The dollar, up about 1.6% for the year as measured by the dollar index, has broadly benefited during bouts of risk aversion and when markets have rallied, because the US economy is outperforming other parts of the world.
However, a recent cooling of trade-related tensions between the United States and China, following an interim trade agreement earlier this month, has led investors to favour trade-sensitive currencies over the greenback.
The Australian dollar, unchanged on the day against the dollar, remained close to a five-month high against the greenback.
The Aussie tends to do well when optimism grows over global trade and China's economy.
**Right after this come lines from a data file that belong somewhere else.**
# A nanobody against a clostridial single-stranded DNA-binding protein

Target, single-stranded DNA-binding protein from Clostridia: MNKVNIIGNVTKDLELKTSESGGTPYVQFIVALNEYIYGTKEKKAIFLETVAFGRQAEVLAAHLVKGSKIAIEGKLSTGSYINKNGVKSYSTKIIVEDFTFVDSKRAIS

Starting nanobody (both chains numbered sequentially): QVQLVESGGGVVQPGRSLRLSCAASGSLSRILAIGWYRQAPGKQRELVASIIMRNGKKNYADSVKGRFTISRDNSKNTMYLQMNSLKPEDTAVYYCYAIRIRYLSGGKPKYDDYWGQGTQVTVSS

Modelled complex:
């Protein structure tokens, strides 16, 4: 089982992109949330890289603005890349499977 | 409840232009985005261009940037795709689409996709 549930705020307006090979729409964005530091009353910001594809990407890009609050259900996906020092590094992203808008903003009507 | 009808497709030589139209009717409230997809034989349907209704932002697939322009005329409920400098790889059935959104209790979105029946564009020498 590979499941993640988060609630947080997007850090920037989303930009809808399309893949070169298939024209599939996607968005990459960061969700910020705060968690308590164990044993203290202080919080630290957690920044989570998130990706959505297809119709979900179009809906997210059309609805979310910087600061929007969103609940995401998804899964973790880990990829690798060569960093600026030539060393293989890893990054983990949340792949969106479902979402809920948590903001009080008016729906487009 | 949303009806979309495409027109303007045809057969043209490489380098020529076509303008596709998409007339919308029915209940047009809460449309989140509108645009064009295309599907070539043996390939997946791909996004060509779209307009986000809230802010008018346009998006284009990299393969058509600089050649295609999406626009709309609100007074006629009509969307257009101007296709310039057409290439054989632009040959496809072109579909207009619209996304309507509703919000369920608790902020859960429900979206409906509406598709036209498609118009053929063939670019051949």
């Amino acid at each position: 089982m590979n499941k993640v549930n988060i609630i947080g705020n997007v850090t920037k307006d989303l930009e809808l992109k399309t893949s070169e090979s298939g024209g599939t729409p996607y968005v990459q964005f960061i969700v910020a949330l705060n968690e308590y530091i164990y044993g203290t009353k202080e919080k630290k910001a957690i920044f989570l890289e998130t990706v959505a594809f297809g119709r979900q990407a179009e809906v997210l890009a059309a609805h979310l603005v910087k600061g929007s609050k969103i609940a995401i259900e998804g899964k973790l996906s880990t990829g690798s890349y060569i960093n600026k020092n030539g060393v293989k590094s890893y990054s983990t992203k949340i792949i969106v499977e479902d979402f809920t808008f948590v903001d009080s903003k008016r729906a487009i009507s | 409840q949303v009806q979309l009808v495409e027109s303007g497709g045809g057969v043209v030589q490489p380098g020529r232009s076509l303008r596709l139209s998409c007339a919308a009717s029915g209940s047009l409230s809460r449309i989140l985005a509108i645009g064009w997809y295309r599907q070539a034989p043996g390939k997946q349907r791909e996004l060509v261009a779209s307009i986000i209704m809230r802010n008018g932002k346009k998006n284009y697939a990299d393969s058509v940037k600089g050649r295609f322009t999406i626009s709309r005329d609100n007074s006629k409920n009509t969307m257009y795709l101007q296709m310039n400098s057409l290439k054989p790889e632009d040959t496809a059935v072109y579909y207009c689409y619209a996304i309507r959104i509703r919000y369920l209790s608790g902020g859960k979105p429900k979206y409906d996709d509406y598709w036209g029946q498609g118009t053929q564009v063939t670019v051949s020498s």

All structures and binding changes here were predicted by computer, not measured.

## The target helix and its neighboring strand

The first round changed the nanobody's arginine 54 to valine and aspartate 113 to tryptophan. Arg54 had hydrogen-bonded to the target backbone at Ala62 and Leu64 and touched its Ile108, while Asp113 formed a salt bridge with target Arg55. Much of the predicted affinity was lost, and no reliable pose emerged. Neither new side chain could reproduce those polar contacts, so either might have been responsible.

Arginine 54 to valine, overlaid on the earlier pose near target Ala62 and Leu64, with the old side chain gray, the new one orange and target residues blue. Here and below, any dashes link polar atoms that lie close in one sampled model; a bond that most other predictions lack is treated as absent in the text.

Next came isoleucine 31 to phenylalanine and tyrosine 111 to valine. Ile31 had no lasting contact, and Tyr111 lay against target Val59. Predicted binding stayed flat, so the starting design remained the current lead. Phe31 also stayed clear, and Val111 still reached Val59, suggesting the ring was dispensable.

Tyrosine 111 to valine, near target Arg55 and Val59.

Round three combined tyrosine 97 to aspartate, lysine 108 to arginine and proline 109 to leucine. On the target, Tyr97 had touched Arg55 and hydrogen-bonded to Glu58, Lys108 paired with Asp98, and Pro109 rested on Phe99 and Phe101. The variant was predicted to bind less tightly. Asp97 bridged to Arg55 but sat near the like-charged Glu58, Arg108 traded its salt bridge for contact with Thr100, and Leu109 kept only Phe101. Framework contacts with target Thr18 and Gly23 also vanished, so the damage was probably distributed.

China's yuan edged slightly higher on the day after Premier Li Keqiang said the government was considering more measures to lower corporate financing costs and hinted at "targeted" cuts in banks' reserve requirement ratio. The offshore yuan last traded at 7.0026.
The Canadian dollar was trading 0.13% lower against the greenback at 1.316 to the US dollar, or 75.96 US cents, a day after data showed Canada's economy unexpectedly shrank by 0.1% in October.
Sterling, which has fallen against the dollar for five straight days, as its post-election rally floundered amid growing anxiety around the possibility of a hard and chaotic Brexit in the coming months, steadied on Tuesday.
Sterling was up 0.2% at $1.2959. The pound, which surged after Boris Johnson's Conservative Party won a majority in the UK general election on Dec. 12, has given up all those gains and some more.
"We suspect that the bulls have pared their positions amid the buy the rumour sell the fact activity since the election," Bannockburn's Chandler said.